A bioimpressora 3D começa transferindo a placa de 96 poços para um local ao lado do conjunto de agulhas usando uma plataforma móvel. A bioimpressora 3D inspeciona todos os esferoides na placa de 96 poços para obter dados relevantes sobre cada esferoide, como seu diâmetro e sua forma. Esta é uma visão de perto do processo de bioimpressão 3D.
O esferóide é recolhido da placa de 96 poços à esquerda por um bico usando sucção a vácuo e colocado em um local específico em um conjunto de agulhas à direita. Este processo é repetido até que o processo de bioimpressão 3D seja concluído. Até que todos os esferóides e a placa de 96 poços tenham sido bioimpressos, a bioimpressora 3D armazenará a placa existente de 96 poços e carregará uma nova placa, usando a plataforma móvel.
Este é um vídeo em timelapse que mostra uma vista aérea da bioimpressão 3D de um adesivo de nove por nove a uma velocidade de 100 vezes, as agulhas na matriz de agulhas são dispostas em uma formação de grupo e os esferóides são carregados em cada agulha de cima. Após três dias em condições estéreis, o adesivo cardíaco da bioimpressora 3D é removido com muito cuidado do conjunto de agulhas, deslizando suavemente o pedaço de plástico rígido no conjunto de agulhas sob o adesivo para cima. Lubrificação com solução salina tamponada com fosfato ou PBS, pode ser aplicada às agulhas durante esta etapa, conforme necessário, para uma remoção mais suave e fácil.
O adesivo cardíaco bioimpresso em 3D é muito frágil, imediatamente após a remoção do conjunto de agulhas, portanto, deve-se tomar os devidos cuidados para não danificá-lo. O adesivo cardíaco bioimpresso em 3D é então transferido para uma placa de cultura de tecidos de 35 milímetros contendo meios celulares apropriados. Imediatamente após a remoção do conjunto de agulhas, nota-se que o adesivo já está batendo, com os orifícios das agulhas mudando de tamanho a cada batida.
O adesivo cardíaco bioimpresso em 3D pode amadurecer, durante o qual os vazios de tecido causados pelo conjunto de agulhas são preenchidos pelo tecido circundante. O adesivo cardíaco de bioimpressão 3D continua a bater espontaneamente.
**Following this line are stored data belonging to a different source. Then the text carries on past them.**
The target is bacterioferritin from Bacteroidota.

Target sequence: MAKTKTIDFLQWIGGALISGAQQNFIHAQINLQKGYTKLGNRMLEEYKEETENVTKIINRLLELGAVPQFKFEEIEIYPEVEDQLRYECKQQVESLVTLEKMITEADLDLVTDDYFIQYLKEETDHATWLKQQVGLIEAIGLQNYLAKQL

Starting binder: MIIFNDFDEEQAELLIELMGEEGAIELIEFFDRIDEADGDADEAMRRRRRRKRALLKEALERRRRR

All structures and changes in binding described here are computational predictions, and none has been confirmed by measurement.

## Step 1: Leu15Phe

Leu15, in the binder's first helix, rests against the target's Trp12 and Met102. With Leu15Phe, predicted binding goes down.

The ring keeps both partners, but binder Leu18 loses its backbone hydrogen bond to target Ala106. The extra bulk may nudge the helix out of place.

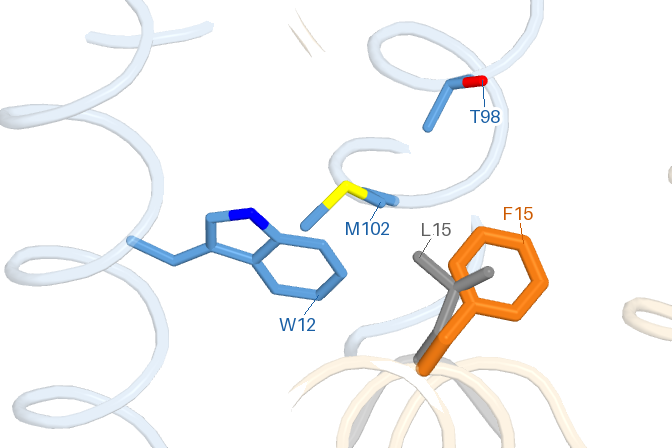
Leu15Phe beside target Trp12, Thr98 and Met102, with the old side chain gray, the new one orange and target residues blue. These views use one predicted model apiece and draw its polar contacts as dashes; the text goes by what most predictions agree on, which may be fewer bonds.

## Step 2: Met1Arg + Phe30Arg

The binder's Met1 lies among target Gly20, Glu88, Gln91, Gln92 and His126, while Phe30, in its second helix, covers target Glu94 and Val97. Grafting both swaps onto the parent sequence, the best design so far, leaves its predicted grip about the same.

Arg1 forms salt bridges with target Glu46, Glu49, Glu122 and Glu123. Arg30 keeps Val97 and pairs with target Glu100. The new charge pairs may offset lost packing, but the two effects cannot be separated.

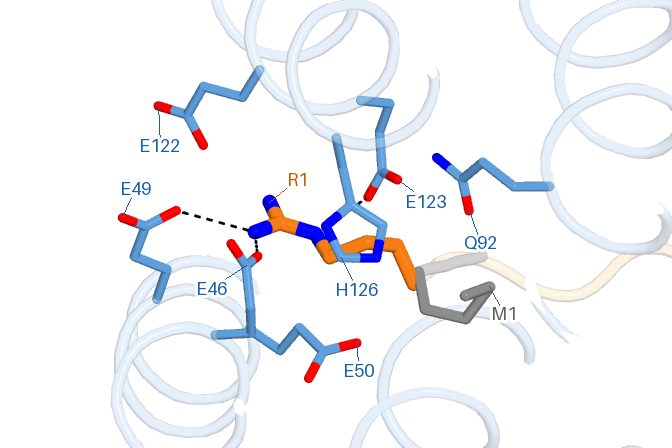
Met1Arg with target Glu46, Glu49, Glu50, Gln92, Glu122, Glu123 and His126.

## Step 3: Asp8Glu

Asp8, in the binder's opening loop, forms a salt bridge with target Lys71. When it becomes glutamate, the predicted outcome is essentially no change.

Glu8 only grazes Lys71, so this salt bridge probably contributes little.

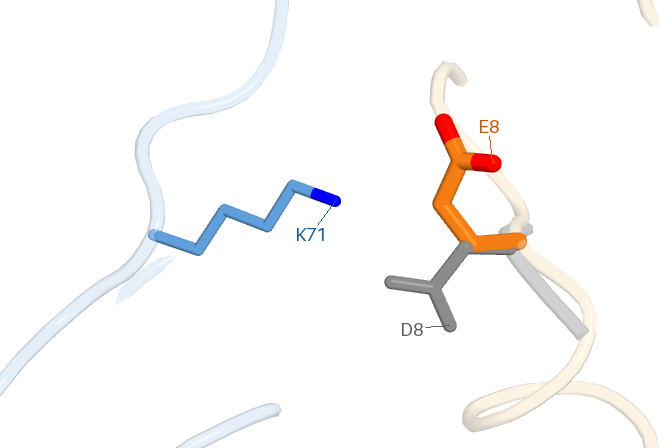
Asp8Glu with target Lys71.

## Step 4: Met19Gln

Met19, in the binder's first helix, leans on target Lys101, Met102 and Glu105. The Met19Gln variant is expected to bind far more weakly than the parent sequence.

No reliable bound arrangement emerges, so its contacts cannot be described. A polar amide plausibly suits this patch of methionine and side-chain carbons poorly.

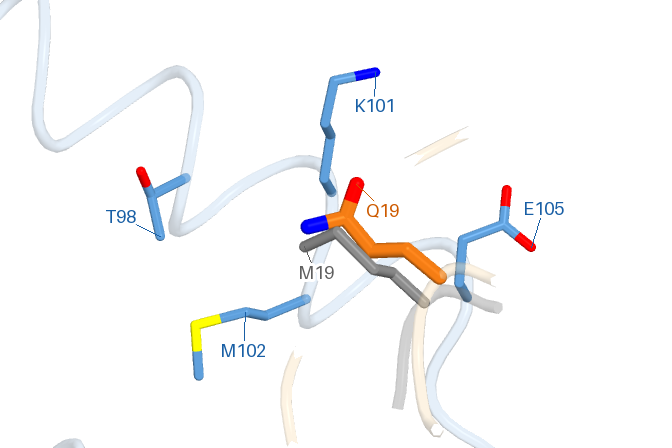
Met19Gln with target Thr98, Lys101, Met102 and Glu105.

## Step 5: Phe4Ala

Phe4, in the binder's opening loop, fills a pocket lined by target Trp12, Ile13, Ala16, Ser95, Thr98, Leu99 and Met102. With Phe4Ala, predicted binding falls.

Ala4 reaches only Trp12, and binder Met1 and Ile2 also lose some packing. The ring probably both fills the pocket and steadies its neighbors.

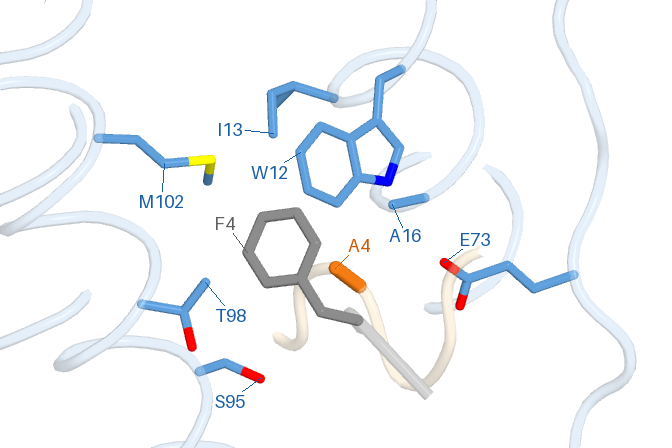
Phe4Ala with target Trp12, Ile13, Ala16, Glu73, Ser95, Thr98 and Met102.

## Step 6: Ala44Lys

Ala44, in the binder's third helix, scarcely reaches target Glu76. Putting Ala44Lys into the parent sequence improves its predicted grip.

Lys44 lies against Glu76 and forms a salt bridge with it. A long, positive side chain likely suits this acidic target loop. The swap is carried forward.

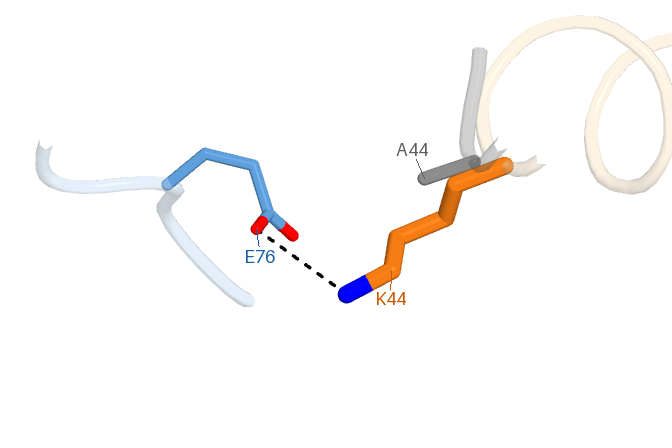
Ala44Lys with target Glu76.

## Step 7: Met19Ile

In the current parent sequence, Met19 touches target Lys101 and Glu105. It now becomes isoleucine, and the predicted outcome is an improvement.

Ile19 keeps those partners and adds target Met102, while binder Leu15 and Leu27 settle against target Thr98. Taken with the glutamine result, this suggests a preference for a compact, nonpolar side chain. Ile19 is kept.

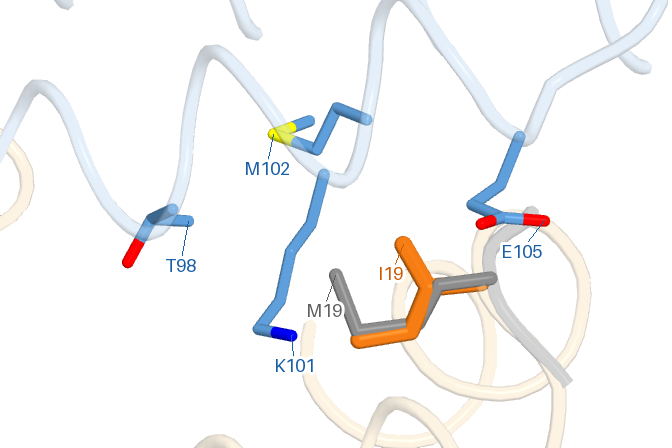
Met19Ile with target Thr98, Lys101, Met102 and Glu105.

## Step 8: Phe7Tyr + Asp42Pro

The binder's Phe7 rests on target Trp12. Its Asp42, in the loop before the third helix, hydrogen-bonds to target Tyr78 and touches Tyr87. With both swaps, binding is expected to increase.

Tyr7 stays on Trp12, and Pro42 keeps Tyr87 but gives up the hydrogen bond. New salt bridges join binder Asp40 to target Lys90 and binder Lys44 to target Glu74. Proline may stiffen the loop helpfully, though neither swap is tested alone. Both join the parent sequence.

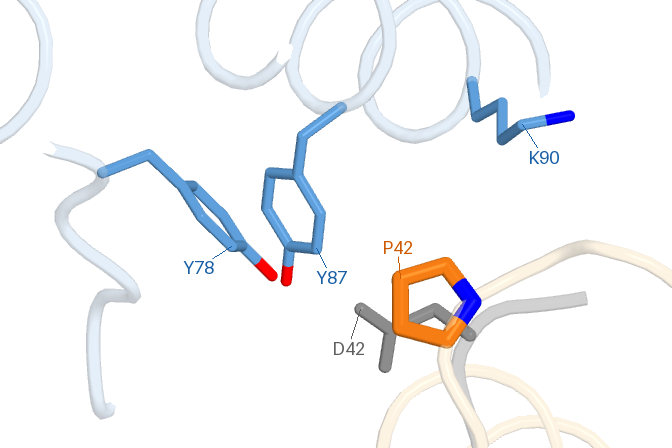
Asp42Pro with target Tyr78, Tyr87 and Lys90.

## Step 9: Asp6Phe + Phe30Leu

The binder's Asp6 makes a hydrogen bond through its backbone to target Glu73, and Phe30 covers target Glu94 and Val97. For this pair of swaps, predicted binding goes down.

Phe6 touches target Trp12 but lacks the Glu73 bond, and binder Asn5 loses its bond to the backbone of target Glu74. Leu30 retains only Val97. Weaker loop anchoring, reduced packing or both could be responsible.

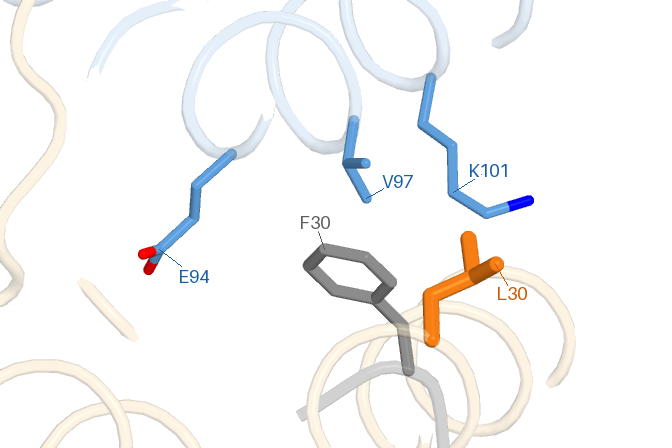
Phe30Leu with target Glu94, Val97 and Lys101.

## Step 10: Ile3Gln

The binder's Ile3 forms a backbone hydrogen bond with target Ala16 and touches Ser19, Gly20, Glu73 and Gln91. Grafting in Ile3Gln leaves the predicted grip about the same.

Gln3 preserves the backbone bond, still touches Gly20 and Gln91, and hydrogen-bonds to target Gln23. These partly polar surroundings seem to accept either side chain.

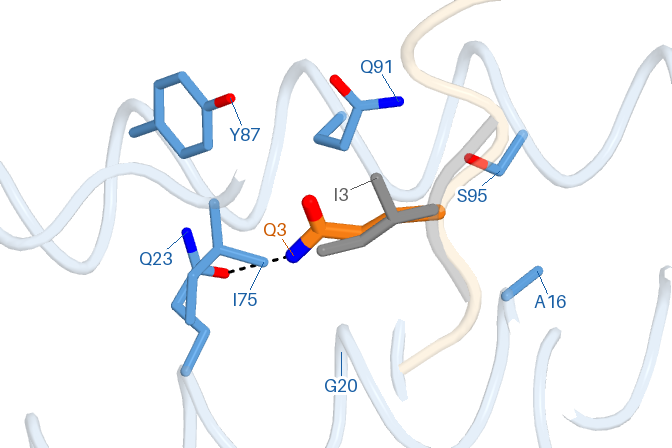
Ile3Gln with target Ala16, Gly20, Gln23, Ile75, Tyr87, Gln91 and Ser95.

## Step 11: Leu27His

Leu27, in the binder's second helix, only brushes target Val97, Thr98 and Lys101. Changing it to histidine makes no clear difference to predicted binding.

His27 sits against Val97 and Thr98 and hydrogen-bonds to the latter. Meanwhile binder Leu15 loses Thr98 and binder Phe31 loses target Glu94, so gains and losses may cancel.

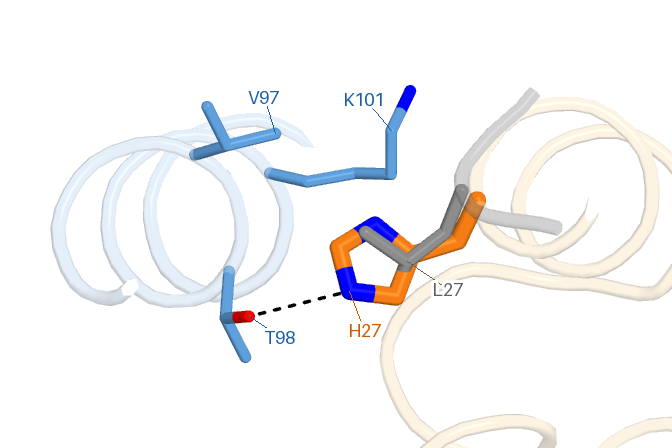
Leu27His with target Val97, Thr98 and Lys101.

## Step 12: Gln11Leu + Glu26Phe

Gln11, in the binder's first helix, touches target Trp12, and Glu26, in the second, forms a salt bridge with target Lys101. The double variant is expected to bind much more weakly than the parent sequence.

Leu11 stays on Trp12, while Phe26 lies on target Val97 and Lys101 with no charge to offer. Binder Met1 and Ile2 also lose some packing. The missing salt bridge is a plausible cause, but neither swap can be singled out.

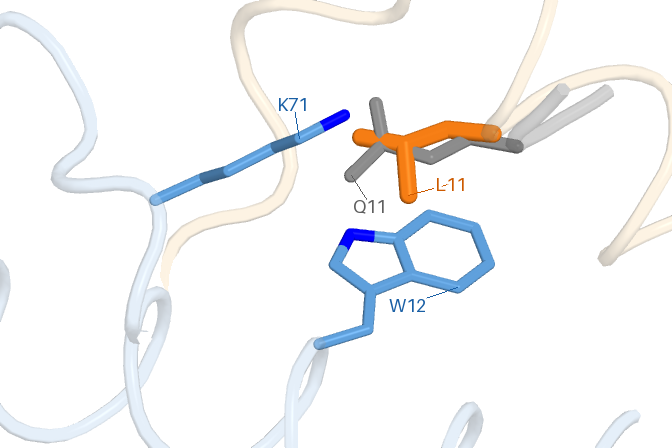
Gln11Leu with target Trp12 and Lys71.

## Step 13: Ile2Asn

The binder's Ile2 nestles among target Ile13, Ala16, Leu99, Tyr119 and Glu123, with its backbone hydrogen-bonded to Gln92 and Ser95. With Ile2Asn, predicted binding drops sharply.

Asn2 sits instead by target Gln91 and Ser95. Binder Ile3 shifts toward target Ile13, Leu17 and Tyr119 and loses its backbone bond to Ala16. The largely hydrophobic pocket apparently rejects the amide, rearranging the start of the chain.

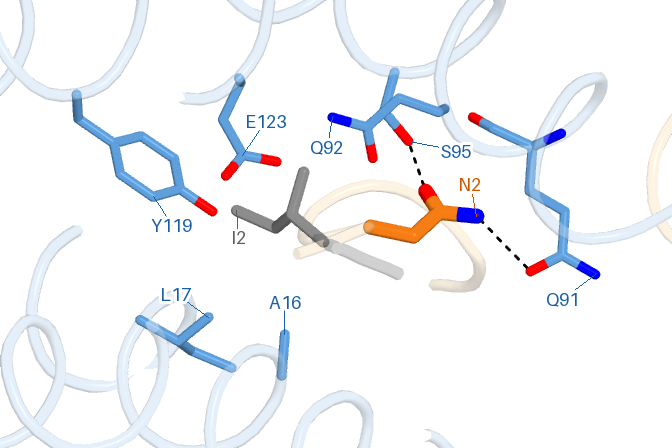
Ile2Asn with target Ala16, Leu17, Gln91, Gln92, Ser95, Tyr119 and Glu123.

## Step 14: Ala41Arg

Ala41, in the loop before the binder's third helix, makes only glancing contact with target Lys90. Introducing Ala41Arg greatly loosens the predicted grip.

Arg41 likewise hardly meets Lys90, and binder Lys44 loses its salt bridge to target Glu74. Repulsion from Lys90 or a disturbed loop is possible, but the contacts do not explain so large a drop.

Em conclusão, é viável bioimprimir tecido cardíaco em 3D sem o uso de biomateriais.
Adesivos cardíacos bioimpressos em 3D exibem integração mecânica de componentes spheroids. 3D bioimpressão de tecido cardíaco tem aplicações clínicas promissoras e regeneração de tecido cardíaco e possui modelos 3D de tecido cardíaco, replicação em farmacologia preditiva e toxicologia e desenvolvimento de terapias direcionadas a células e genoma.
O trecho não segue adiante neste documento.